DMM in Forensic Field
In April 2007 in Newcastle, UK, the International Association for the Study of Attachment IASA (www.iasa-dmm.org) was founded that brings together all clinicians and researchers who recognize themselves in DMM. International IASA’s congresses were held in Bertinoro (IT, 2008), Cambridge (UK, 2010), Frankfurt (DE, 2012), Miami (USA, 2015) and Florence (IT, 2018). The IASA’s 10-Year Celebration was held in Florence, June 2018, hosted in the Institute of Family Therapy directed by the late Rodolfo de Bernart, co-Chair IASA. A particularly interesting section of the conference was dedicated to the use of the DMM in the forensic field and some special issues of DMM News (the electronic journal of the IASA directed by me from 2012 to 2019) were dedicated to the IASA Family Attachment Court Protocol drawn directly from the IASA’s 10-Year Celebration [43-48 and DMM News n. 26-29, 2018].
Conclusion
DMM is an important theory that has informed different therapeutic models (including psychoanalytic ones), particularly in the assessment of problems and identification of defensive strategies. At the same time, many DMM-trained clinicians are working in the direction of a DMM-based psychotherapy, integrating different techniques and devising original interventions tailored on the patient’s and family’s features analysed from a DMM perspective. See, for example, the important Attachment and Family Therapy [12] and an interesting book by Chris Baim and Tony Morrison [46], a manual (including examples, exercises and audio files) on how to develop a therapeutic intervention for adults based on DMM information. Research needs to be conducted on efficacy (to prove that a specific treatment acts on a specific disorder excluding the influence of other factors) and on effectiveness (to assess the outcome of psychotherapeutic methods as are used in actual clinical settings) of these DMM-based treatments.

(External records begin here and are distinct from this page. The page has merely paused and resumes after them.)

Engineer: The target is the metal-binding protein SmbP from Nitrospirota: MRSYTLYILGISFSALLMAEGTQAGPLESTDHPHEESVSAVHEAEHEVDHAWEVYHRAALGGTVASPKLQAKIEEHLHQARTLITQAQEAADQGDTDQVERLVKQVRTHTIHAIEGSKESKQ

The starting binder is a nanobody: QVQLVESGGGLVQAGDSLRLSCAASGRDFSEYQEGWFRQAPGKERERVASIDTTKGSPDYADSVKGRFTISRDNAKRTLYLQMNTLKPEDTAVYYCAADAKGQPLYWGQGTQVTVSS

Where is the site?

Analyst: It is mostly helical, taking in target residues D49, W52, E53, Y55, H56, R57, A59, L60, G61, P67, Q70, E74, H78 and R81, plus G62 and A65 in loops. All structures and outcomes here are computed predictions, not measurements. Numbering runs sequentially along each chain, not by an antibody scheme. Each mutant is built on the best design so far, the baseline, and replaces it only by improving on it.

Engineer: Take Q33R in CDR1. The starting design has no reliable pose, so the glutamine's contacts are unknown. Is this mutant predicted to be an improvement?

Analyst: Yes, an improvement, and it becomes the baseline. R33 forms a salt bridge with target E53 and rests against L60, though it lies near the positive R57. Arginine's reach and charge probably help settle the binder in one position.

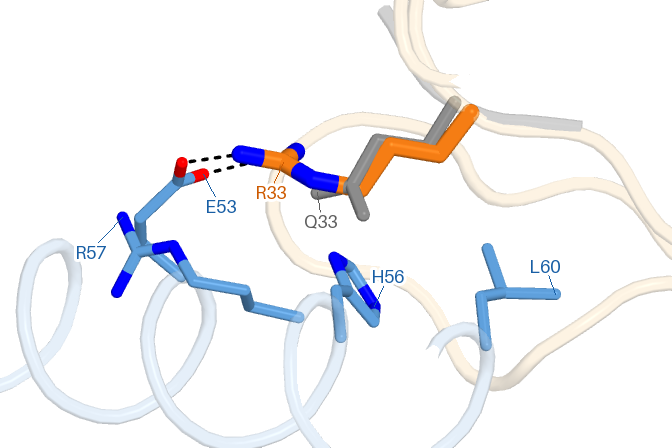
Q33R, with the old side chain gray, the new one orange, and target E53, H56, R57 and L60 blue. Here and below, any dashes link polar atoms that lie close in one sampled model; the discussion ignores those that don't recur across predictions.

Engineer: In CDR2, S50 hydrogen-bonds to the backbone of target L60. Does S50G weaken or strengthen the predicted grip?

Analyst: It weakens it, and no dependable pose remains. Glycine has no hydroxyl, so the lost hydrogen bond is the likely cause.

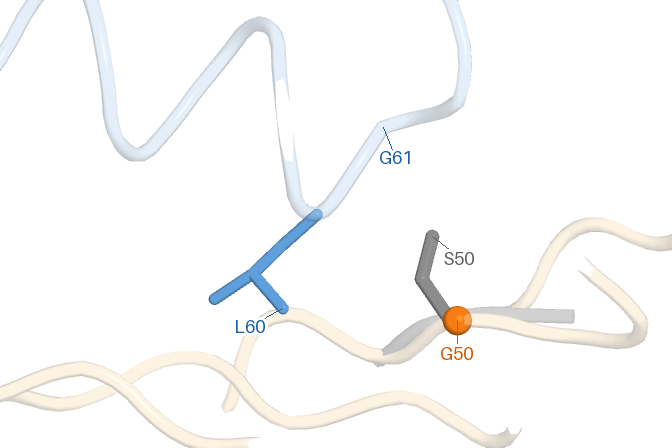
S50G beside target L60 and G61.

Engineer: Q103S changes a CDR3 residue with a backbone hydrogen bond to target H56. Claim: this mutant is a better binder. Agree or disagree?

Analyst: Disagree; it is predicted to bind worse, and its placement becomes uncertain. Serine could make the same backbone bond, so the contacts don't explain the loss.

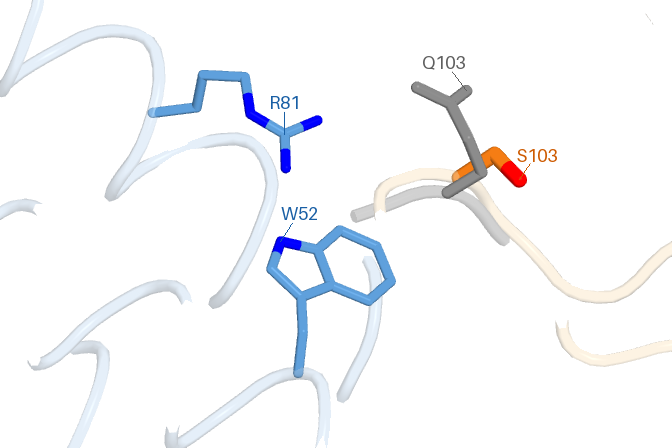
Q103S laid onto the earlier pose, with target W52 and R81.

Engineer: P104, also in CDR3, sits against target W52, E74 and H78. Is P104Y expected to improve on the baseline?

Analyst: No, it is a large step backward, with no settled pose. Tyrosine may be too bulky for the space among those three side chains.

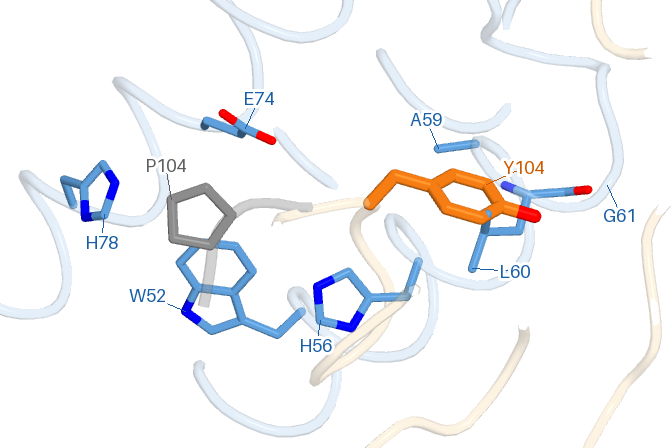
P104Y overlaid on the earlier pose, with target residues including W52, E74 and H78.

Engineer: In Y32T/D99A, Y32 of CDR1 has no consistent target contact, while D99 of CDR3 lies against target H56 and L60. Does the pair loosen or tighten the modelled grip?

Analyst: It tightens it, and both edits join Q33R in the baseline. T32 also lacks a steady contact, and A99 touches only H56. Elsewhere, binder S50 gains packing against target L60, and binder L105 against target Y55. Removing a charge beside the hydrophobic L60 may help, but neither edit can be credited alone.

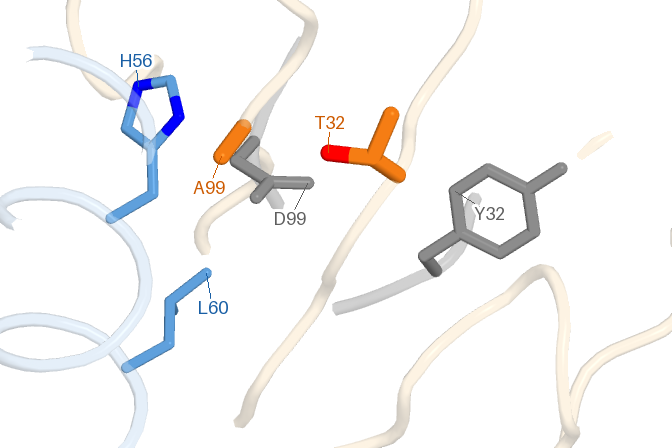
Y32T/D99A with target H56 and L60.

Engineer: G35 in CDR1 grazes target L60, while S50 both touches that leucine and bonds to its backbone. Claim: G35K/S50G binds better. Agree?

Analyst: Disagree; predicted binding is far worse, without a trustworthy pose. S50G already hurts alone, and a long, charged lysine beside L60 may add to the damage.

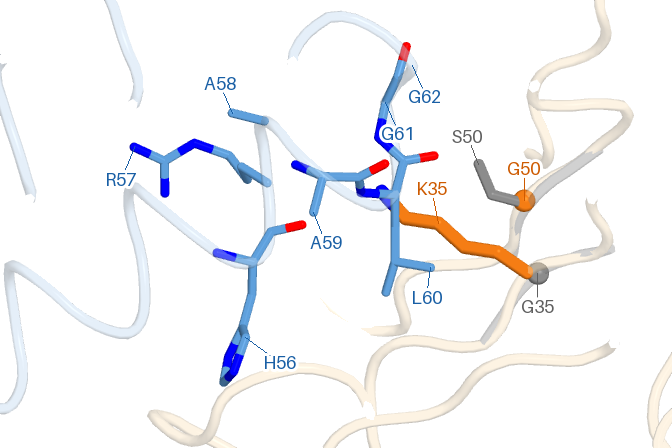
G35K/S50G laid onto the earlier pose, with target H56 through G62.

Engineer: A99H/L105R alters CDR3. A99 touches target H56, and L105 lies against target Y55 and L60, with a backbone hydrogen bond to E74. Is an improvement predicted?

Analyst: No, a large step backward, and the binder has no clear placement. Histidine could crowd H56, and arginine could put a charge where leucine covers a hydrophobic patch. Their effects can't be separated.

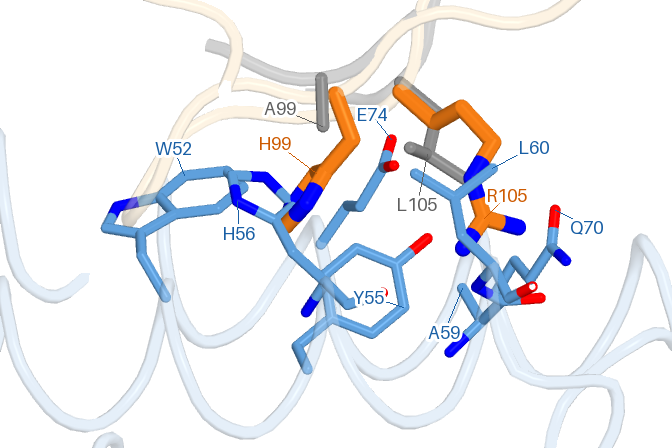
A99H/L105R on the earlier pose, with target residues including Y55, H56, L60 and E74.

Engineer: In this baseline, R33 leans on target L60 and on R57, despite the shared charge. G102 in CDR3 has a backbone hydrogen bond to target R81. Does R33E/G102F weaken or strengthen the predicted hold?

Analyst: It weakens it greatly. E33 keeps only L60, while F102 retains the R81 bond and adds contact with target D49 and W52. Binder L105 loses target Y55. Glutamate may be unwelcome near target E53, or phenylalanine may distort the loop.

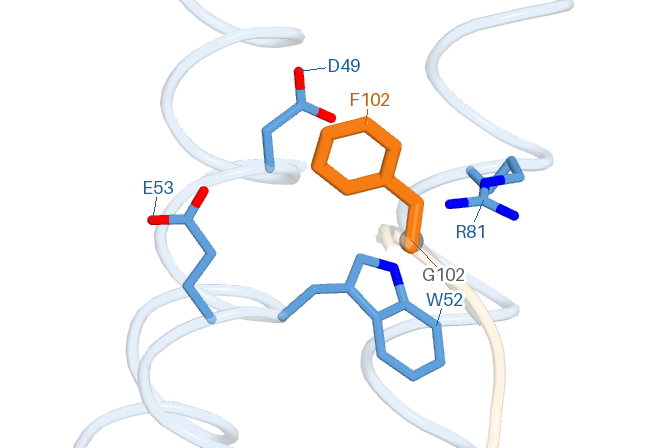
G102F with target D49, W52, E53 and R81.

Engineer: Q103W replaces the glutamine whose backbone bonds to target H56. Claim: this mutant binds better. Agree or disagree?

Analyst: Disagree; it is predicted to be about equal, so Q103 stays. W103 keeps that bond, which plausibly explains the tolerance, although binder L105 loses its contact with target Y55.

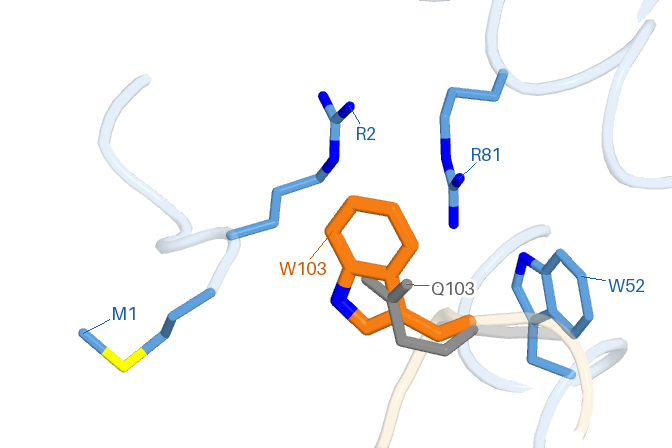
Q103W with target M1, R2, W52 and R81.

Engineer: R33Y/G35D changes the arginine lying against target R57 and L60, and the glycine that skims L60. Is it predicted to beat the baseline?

Table 1 sets out the main differences in dynamic psychotherapy among the contemporary psychoanalytic model, the A-B-C+D attachment model (adopting the classification of Ainsworth in childhood and Main, Goldwyn and Hesse in adulthood) and the DMM [see also 37].

In conclusion, the DMM approach places the individual and his family in their context and in the life span, considering the function of human behavior (normal or pathological) and the specific way cognitive and affective information are processed to protect from danger and suffering and to improve adaptation. These characteristics are distinctive from other attachment-based theoretical models and offer health care professionals and psychotherapists important information for the analysis of clinical problems and the organization of treatment.
Thanks to Patricia Crittenden and Andrea Landini for their helpful comments on this paper.
Conflicts of Interest:
The author declares that he has no conflict of interest.
Funding:
This study received no external funding.